Each bank sets its own terms for the credit cards it issues. Further, a given bank may set different terms for different cardholders, according to their income and credit history (a financial report card of sorts that shows how much money a person owes to his various creditors and how reliable he is about paying his bills on time). If a person has a low income and a poor credit history, the bank must assume that extending credit to him is risky, and it will likely charge him a high interest rate in order to offset this risk (or it might deny his application altogether). On the other hand, if someone has a fairly high income and an exemplary credit history, the bank will rank him as a safe person to extend credit to and will likely offer a lower interest rate.

Annual Percentage Rate (APR)
Annual percentage rate (APR) is one of the most important variables to consider when using a credit card. The APR on the card is the amount of interest, such as 15 percent, the bank will charge the cardholder per year on her revolving account balance. The higher the credit card's APR, the more it costs to carry a balance on that card.

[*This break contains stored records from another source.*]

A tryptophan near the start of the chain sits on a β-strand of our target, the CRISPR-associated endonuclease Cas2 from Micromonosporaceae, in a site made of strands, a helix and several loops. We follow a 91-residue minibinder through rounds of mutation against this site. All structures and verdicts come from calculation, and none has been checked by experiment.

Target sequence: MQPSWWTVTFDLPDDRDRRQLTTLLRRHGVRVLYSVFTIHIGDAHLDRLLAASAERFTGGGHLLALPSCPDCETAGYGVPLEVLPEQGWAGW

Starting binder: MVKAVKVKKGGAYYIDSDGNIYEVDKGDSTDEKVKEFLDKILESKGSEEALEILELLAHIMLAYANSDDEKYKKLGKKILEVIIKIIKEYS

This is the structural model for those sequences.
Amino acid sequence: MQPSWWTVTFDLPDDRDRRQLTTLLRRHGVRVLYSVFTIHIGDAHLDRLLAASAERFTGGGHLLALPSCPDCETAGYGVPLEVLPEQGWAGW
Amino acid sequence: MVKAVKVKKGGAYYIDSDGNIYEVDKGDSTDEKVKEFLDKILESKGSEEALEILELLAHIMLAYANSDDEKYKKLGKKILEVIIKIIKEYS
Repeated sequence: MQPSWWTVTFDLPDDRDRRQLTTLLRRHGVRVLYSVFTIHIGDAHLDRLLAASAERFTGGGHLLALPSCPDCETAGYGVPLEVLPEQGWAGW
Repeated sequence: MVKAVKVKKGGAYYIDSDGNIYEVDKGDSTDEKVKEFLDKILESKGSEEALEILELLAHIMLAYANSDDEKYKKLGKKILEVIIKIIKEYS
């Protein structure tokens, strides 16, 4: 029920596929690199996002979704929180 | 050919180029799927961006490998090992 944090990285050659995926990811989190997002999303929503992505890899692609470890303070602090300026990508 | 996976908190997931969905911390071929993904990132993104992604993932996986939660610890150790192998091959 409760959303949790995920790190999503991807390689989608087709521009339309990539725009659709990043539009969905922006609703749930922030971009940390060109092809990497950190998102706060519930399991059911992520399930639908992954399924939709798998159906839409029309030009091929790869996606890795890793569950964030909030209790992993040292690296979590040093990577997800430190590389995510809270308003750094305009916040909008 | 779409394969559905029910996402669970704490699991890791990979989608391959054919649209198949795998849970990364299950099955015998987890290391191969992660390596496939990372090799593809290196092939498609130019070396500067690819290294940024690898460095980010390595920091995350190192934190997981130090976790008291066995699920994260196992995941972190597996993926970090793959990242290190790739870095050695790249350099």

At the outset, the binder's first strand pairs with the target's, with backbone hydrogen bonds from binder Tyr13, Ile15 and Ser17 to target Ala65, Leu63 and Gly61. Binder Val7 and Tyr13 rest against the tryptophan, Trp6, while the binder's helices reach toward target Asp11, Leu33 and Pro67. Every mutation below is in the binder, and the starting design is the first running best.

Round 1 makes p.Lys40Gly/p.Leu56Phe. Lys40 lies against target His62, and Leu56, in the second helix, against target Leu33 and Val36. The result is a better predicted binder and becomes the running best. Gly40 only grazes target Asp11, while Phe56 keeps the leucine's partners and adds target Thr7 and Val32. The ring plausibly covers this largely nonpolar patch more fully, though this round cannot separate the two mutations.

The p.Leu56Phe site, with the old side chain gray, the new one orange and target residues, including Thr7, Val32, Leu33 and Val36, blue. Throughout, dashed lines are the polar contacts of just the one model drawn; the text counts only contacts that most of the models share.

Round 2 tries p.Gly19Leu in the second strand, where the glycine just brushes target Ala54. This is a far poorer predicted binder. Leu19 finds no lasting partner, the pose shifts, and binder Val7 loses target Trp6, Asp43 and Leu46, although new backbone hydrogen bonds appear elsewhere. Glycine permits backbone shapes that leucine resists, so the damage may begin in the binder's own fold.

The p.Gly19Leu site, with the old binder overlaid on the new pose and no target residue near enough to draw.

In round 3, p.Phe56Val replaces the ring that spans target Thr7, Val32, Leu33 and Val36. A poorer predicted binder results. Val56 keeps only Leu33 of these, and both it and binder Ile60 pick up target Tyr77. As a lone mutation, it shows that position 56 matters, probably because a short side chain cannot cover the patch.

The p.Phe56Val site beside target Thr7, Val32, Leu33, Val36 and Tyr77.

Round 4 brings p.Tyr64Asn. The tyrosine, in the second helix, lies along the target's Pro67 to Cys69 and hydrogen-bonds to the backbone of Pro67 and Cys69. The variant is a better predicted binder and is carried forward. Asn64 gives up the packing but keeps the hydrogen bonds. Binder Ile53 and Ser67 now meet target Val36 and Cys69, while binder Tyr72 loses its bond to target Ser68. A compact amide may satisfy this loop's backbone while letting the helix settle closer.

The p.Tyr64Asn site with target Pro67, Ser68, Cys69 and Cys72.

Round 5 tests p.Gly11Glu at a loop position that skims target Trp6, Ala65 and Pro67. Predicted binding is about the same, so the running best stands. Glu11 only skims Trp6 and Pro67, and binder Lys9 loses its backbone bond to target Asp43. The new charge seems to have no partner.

Credit cards usually specify one APR for purchases and another, higher APR for cash advances. With a cash advance the cardholder withdraws money against his credit limit. To do so, he can make the transaction with a bank teller, or he can insert his credit card into an ATM (automated teller machine), enter his PIN (personal identification number), and withdraw cash. Usually only a portion of the card's total credit limit is available for cash advances. In addition, many card-issuing banks charge a cash-advance fee, typically calculated as 2 to 3 percent of the total amount of the advance.

Minimum Payments
Credit card holders receive a monthly statement, or bill, which summarizes the activity (purchases and payments) on the card for that month. The statement also specifies the minimum payment the cardholder must make for that billing period in order to keep the account in good standing. The minimum payment tends to be just a tiny amount (such as 2 to 4 percent) of the total balance; often it is only slightly more than the interest charged on the balance for the same period. Thus, if the cardholder only pays the minimum each month while the balance continues to accrue interest, it can take him years, even decades, to pay off the debt.

Late Fees
A credit card statement stipulates the date by which the payment must be received by the issuing bank. If the payment is late, the issuing bank will charge the cardholder a late fee. Late payments can also result in other penalties, such as an increase in the card's APR and a blemish on the cardholder's credit rating.

Over-Limit Penalties
If the cardholder's account balance exceeds his or her preset credit limit, the bank may charge an over-limit penalty for that billing cycle. In many cases, when someone tries to make a purchase that will put his or her account over the limit, the card will be denied at the point of sale; but if the purchase is only a few dollars over the limit, the transaction will sometimes go through. Also, sometimes it is interest charges that put the balance over the limit.